Source data
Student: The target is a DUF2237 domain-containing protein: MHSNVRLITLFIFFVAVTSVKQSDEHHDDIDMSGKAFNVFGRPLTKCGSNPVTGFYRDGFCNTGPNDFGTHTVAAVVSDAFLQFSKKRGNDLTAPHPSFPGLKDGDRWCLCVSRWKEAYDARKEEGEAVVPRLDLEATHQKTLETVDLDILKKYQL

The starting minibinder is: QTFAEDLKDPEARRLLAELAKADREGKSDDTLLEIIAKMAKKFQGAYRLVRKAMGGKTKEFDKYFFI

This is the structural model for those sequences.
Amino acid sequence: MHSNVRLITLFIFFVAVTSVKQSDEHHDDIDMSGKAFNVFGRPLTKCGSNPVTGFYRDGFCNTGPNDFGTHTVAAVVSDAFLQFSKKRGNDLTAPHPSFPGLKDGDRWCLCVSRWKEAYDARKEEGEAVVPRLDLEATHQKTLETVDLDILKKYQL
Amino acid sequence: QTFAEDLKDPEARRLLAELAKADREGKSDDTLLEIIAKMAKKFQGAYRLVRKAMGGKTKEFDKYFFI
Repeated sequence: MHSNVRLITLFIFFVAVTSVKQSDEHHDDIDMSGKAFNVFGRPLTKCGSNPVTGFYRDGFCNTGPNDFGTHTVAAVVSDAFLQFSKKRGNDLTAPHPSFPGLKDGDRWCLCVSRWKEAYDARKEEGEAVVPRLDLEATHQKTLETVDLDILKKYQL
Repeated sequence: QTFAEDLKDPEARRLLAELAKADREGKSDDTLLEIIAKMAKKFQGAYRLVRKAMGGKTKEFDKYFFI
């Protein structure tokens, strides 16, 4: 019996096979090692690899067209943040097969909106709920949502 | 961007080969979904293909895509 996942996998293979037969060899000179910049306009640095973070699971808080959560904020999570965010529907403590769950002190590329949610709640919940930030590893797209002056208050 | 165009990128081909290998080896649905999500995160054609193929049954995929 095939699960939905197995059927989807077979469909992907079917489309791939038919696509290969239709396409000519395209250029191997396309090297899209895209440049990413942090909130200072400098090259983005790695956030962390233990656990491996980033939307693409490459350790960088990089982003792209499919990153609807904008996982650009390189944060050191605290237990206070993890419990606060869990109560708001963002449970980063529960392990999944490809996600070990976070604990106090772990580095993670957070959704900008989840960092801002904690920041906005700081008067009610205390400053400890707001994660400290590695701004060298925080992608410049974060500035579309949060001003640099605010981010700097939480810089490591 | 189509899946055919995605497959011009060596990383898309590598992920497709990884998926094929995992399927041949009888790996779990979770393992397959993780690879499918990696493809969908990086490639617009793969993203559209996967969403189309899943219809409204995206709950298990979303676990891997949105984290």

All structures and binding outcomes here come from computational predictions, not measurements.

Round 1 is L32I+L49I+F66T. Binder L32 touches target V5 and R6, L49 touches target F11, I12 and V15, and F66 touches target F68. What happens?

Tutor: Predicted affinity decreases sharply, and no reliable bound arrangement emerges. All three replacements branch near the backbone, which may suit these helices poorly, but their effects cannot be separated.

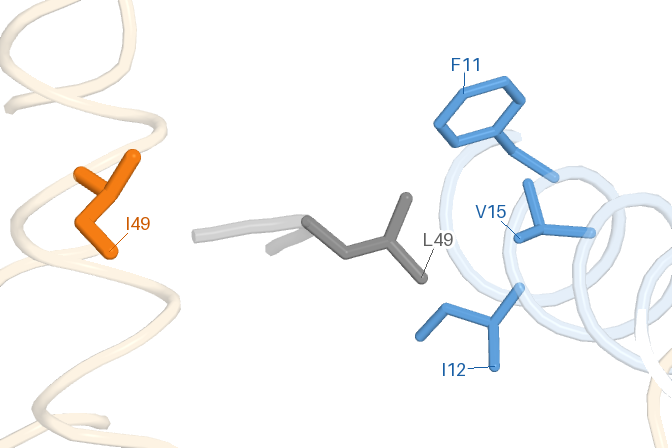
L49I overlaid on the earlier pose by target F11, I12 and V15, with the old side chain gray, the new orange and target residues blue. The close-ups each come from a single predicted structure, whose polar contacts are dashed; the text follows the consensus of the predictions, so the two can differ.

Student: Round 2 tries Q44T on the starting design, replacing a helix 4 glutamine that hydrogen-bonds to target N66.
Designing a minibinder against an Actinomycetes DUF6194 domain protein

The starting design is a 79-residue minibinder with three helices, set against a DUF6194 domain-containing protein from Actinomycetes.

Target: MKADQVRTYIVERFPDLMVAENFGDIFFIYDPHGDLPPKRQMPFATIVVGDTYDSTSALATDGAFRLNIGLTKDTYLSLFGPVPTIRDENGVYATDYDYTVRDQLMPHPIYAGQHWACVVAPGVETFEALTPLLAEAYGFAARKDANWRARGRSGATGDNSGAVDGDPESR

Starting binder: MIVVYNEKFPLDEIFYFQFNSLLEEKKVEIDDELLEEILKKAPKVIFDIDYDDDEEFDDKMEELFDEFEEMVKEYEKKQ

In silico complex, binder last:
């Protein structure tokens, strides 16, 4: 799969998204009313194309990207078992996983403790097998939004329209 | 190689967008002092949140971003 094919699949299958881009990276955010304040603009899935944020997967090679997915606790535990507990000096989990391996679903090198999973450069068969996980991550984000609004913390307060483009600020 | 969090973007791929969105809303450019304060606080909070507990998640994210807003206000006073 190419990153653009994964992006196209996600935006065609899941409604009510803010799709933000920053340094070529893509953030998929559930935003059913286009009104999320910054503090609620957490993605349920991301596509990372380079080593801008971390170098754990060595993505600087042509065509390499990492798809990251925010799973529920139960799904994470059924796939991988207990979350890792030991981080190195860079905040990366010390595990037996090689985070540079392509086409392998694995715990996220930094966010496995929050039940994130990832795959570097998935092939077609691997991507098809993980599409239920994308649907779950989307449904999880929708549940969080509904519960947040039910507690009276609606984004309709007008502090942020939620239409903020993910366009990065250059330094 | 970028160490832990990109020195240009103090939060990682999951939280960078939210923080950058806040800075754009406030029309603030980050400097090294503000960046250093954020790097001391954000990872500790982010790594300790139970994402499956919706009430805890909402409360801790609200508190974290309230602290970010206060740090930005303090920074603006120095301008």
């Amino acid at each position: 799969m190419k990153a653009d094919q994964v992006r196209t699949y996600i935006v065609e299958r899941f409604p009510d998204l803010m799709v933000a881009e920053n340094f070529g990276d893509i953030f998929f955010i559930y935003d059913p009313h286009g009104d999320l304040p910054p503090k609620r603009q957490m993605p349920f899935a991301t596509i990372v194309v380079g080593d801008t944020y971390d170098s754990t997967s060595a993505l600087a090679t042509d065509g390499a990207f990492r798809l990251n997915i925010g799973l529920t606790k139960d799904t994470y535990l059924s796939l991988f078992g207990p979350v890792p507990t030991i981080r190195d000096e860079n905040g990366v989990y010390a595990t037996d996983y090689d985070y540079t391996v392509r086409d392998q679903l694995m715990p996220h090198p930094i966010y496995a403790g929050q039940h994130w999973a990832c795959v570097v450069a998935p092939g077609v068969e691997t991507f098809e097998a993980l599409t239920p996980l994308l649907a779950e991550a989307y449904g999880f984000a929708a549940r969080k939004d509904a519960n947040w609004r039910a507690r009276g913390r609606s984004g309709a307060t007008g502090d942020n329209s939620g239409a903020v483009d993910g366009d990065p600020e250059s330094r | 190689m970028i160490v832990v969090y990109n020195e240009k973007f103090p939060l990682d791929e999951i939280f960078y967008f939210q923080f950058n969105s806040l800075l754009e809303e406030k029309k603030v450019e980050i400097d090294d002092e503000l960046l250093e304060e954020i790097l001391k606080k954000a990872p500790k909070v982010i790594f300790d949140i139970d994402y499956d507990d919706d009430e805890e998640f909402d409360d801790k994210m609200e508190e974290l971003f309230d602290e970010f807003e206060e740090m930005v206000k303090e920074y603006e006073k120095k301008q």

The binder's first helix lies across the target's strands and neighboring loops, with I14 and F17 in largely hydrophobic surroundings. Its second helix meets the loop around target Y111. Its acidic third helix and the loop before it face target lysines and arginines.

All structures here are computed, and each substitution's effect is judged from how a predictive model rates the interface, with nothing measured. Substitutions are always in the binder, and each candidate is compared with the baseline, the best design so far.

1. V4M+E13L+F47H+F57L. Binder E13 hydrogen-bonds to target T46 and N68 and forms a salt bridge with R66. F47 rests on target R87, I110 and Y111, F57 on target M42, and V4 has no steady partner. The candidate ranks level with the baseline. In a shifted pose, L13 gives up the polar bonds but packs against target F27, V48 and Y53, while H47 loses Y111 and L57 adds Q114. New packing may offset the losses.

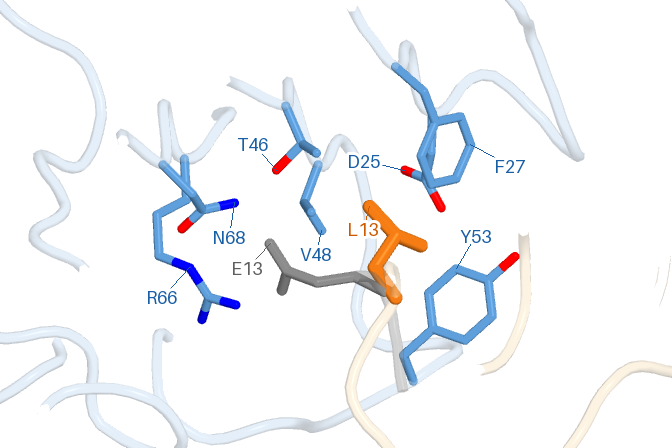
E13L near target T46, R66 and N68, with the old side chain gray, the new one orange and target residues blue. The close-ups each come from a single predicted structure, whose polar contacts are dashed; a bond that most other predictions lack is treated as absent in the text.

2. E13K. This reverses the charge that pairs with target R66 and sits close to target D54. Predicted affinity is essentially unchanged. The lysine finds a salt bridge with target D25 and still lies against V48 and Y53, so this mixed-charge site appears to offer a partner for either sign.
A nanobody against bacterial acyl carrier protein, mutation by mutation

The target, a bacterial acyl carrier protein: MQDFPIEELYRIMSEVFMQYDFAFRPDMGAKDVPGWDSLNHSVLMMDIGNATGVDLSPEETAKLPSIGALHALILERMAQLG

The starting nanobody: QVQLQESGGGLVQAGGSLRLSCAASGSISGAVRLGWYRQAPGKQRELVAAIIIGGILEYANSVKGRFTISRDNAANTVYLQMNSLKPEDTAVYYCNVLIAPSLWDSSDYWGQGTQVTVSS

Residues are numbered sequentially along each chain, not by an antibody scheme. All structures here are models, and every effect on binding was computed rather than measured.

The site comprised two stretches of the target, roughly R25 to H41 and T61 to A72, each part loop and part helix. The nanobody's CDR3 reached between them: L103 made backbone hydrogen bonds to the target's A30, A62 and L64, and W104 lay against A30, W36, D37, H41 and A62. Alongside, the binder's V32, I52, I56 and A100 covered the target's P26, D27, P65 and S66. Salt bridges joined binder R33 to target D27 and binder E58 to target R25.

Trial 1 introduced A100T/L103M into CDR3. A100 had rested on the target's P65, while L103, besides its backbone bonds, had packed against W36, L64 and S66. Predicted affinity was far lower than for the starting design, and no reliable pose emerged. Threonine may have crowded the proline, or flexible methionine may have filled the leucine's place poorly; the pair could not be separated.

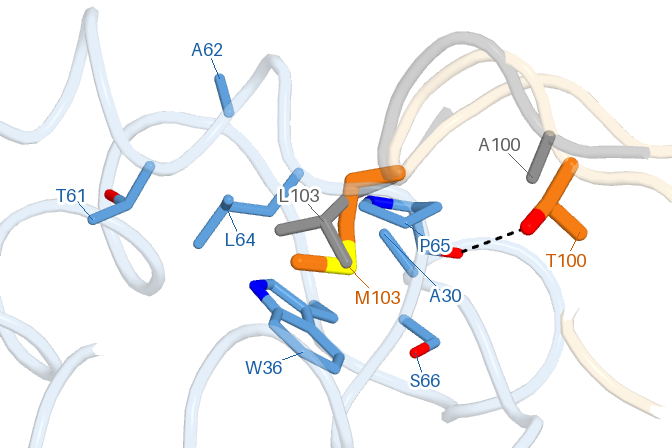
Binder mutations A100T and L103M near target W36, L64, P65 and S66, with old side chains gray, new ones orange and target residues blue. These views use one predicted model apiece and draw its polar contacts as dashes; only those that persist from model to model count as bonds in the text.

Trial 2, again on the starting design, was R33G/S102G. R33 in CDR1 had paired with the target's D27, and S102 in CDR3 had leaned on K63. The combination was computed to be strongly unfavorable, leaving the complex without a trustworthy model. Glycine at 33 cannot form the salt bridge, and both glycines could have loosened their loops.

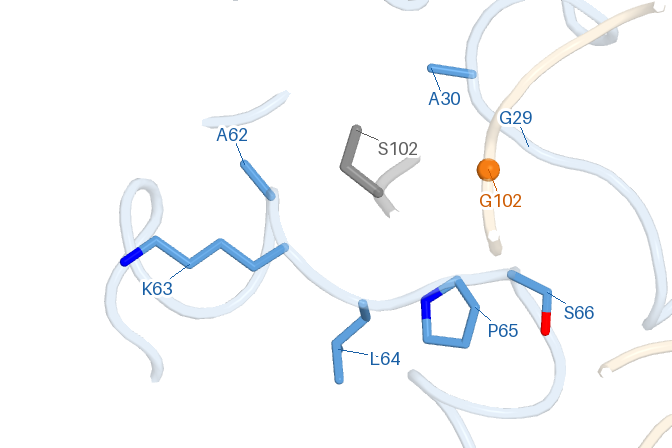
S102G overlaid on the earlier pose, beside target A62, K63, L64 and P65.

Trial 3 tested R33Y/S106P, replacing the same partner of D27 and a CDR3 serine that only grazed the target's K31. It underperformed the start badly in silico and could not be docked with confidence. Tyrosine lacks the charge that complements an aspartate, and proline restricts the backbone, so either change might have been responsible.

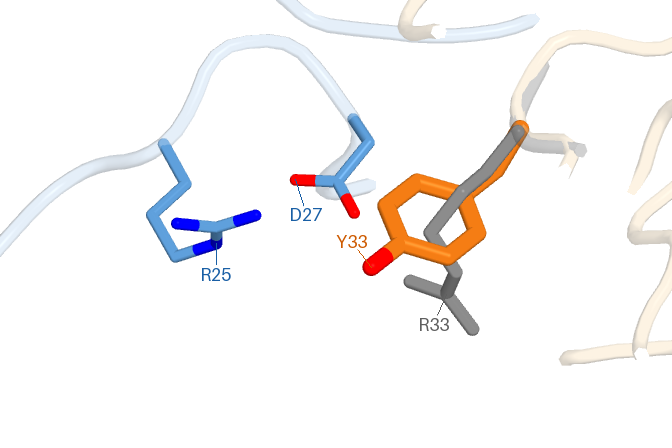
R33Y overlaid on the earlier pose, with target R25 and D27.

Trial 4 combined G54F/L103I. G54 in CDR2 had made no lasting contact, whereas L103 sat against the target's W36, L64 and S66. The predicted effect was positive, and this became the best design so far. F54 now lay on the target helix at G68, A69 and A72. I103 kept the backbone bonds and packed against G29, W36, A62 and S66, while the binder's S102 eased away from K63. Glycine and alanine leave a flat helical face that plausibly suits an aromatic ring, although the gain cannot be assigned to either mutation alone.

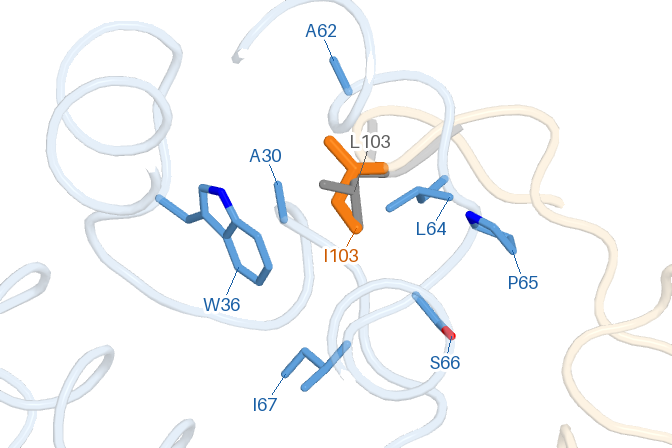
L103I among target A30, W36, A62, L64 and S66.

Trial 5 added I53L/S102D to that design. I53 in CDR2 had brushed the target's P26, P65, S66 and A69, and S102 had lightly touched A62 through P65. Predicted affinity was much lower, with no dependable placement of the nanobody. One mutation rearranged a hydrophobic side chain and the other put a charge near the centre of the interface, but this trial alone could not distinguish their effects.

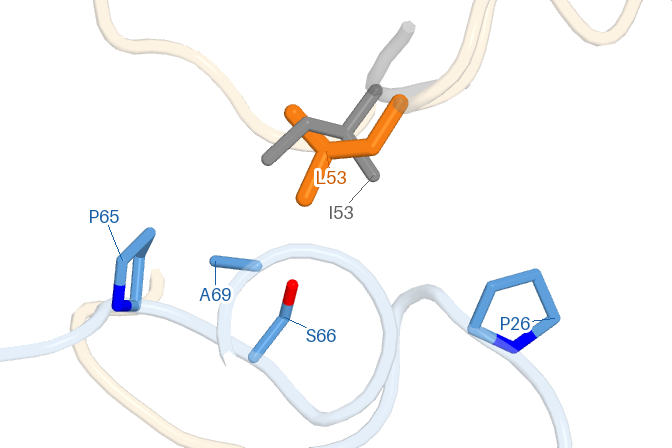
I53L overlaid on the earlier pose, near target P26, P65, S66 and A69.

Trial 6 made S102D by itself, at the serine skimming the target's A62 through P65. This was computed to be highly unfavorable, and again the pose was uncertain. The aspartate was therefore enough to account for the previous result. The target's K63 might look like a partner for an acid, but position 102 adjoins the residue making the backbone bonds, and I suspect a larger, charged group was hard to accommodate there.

- **Task to carry out**
Although pictures appear among the entries, please set down only the lines from the one with "Trial 4 combined" up to and including the one with "L103I among target", word for word.

- **Result of the exercise**
Trial 4 combined G54F/L103I. G54 in CDR2 had made no lasting contact, whereas L103 sat against the target's W36, L64 and S66. The predicted effect was positive, and this became the best design so far. F54 now lay on the target helix at G68, A69 and A72. I103 kept the backbone bonds and packed against G29, W36, A62 and S66, while the binder's S102 eased away from K63. Glycine and alanine leave a flat helical face that plausibly suits an aromatic ring, although the gain cannot be assigned to either mutation alone.

L103I among target A30, W36, A62, L64 and S66.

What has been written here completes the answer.